Learning a second language can be tough in a homeschool situation. Some language software programs are very expensive and not always that engaging (sorry Rosetta Stone). A very popular option is Duolingo, and we love it at our house. It’s a free website or app, and can be used to really learn a language. So here is my review of Duolingo as a homeschool language tool.
Things I Liked:
The first big plus for Duolingo is that it’s free. We’re on a tight budget around here and free options are always a bonus.
I also liked the interface. While it doesn’t really operate as a game, it is still engaging. It reads you phrases or words and you need to translate. Sometimes you choose words and sometimes you type them in. It also changes the translation to English or from English, so there is some variation.
You can earn levels, experience points and even currency (known adorably and lingots) to buy features. This is a very minor part of the program but still gives it some flavor and motivation to play.
You can also set daily time goals, which makes it easy and straight-forward to establish a lesson timeframe. We have ours set for 20 minutes. So she works on her French for 20 minutes without either of us having to watch the clock. The app lets her know when she’s reached the goal.
Another plus is that you can use Duolingo for a pretty big range of languages. We generally do French here (we are Canadian, after all), but it’s a nice option to switch to Spanish, German, Italian, Swedish or even Russian for a change or to do some comparison to see how languages can be similar.
Things I Didn’t:
Actually, there weren’t too many problems with Duolingo. Only a few minor details that I didn’t like about it.
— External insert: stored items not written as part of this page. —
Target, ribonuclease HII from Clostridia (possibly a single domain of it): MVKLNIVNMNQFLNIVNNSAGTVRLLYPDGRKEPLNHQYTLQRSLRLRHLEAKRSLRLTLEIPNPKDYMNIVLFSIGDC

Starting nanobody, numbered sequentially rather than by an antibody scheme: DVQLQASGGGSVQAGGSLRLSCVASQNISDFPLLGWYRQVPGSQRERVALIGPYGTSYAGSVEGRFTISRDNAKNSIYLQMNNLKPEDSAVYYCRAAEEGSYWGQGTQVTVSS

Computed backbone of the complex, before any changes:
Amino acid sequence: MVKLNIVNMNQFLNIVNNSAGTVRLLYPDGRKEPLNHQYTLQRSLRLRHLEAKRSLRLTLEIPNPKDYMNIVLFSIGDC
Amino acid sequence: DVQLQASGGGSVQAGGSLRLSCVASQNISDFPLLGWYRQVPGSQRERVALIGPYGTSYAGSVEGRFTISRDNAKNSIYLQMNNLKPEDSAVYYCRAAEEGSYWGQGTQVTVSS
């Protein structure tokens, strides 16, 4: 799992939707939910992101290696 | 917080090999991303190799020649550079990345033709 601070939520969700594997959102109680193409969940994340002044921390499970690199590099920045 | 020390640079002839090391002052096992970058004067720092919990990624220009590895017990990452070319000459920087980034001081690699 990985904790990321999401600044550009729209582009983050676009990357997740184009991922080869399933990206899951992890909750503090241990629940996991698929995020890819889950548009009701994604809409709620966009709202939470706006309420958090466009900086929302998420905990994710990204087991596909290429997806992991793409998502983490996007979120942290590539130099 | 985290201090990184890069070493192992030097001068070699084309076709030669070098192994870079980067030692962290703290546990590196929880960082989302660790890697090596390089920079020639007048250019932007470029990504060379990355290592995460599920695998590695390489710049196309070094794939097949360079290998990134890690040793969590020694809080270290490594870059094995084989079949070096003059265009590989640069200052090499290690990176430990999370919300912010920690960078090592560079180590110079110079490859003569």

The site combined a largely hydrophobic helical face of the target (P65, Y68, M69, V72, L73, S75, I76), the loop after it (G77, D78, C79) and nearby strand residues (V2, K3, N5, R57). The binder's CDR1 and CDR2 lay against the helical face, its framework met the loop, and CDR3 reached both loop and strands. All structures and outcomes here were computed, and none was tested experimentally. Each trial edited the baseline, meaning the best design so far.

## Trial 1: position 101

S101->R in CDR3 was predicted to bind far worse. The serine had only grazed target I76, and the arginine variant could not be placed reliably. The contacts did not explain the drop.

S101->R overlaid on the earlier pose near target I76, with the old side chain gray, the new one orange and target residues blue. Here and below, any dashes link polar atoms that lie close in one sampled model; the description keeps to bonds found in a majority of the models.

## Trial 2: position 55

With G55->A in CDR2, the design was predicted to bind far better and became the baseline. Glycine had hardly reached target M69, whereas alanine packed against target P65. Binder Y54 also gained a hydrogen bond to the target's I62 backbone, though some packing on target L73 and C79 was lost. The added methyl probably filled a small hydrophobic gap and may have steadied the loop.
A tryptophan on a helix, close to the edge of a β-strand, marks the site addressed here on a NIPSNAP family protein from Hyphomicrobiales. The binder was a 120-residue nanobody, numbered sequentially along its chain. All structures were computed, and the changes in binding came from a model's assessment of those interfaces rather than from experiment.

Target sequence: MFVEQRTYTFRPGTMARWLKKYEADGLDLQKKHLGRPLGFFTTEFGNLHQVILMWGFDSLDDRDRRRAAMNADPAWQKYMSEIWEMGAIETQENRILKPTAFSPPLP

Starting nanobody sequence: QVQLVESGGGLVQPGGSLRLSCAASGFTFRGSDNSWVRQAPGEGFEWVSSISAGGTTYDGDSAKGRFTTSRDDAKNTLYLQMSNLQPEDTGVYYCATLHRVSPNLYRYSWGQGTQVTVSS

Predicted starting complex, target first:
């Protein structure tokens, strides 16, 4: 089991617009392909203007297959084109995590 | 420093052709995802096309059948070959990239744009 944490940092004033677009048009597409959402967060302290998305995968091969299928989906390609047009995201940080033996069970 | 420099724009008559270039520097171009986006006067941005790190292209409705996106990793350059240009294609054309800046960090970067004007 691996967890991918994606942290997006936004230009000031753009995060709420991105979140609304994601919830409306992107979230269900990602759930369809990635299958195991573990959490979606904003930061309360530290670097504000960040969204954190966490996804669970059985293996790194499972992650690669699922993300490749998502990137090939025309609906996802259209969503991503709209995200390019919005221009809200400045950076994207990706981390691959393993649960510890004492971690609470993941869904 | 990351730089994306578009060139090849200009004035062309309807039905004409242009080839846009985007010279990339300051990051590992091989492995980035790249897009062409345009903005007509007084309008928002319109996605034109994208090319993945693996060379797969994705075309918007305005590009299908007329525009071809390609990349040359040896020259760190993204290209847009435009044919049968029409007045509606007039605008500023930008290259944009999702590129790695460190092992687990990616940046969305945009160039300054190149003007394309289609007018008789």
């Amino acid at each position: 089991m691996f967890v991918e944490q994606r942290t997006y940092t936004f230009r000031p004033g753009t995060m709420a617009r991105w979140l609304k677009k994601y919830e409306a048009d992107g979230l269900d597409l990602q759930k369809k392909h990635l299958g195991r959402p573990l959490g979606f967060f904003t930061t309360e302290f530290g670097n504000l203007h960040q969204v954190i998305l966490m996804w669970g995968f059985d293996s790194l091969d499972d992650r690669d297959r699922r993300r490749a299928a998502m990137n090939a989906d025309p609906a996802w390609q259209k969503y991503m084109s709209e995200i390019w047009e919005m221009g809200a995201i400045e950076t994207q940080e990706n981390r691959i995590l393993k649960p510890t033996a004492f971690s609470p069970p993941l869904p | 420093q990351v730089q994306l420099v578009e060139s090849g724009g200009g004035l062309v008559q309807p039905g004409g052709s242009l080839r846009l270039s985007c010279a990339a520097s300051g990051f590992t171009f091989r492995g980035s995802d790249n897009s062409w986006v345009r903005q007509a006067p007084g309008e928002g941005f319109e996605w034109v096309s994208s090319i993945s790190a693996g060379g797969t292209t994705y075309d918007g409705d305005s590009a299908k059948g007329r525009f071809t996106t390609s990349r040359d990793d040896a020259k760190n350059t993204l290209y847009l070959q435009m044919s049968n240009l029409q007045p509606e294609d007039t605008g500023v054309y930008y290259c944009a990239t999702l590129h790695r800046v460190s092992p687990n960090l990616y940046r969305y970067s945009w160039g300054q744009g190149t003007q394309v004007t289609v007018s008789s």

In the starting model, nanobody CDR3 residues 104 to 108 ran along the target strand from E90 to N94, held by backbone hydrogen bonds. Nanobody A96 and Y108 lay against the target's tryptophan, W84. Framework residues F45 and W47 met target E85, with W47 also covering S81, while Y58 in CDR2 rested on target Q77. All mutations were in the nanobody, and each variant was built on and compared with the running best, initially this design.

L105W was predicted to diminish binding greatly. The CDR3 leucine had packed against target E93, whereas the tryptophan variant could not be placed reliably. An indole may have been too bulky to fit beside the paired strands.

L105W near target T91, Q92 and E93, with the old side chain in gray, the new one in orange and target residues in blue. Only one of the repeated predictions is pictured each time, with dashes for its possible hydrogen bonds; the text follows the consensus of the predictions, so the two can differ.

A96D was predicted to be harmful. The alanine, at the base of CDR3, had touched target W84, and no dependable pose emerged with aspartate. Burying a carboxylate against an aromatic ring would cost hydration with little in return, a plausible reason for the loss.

Sometimes the voice recordings aren’t that clear, making it hard to understand the proper pronunciation. You do still read the words on the screen so you can manage the translations even if you can’t pick out the pronunciation perfectly.
I probably would have preferred a little more fun to it, like small mini games or timed quizzes. But the straight translation format isn’t bad.
I asked my daughter (she’s 11, btw) and she reported that there wasn’t anything about the app that she disliked at all.
Duolingo is a big hit and we’ll likely continue to use it as our language studies continue. I don’t think it’s going to be enough once we get into more sophisticated levels of language, but it’s a perfect fit for us right now.
Oh, my review is based on the Android version of the app. Some details may differ with other platforms or their website-based format. Their website is duolingo.com and you can get the app at the Google Playstore.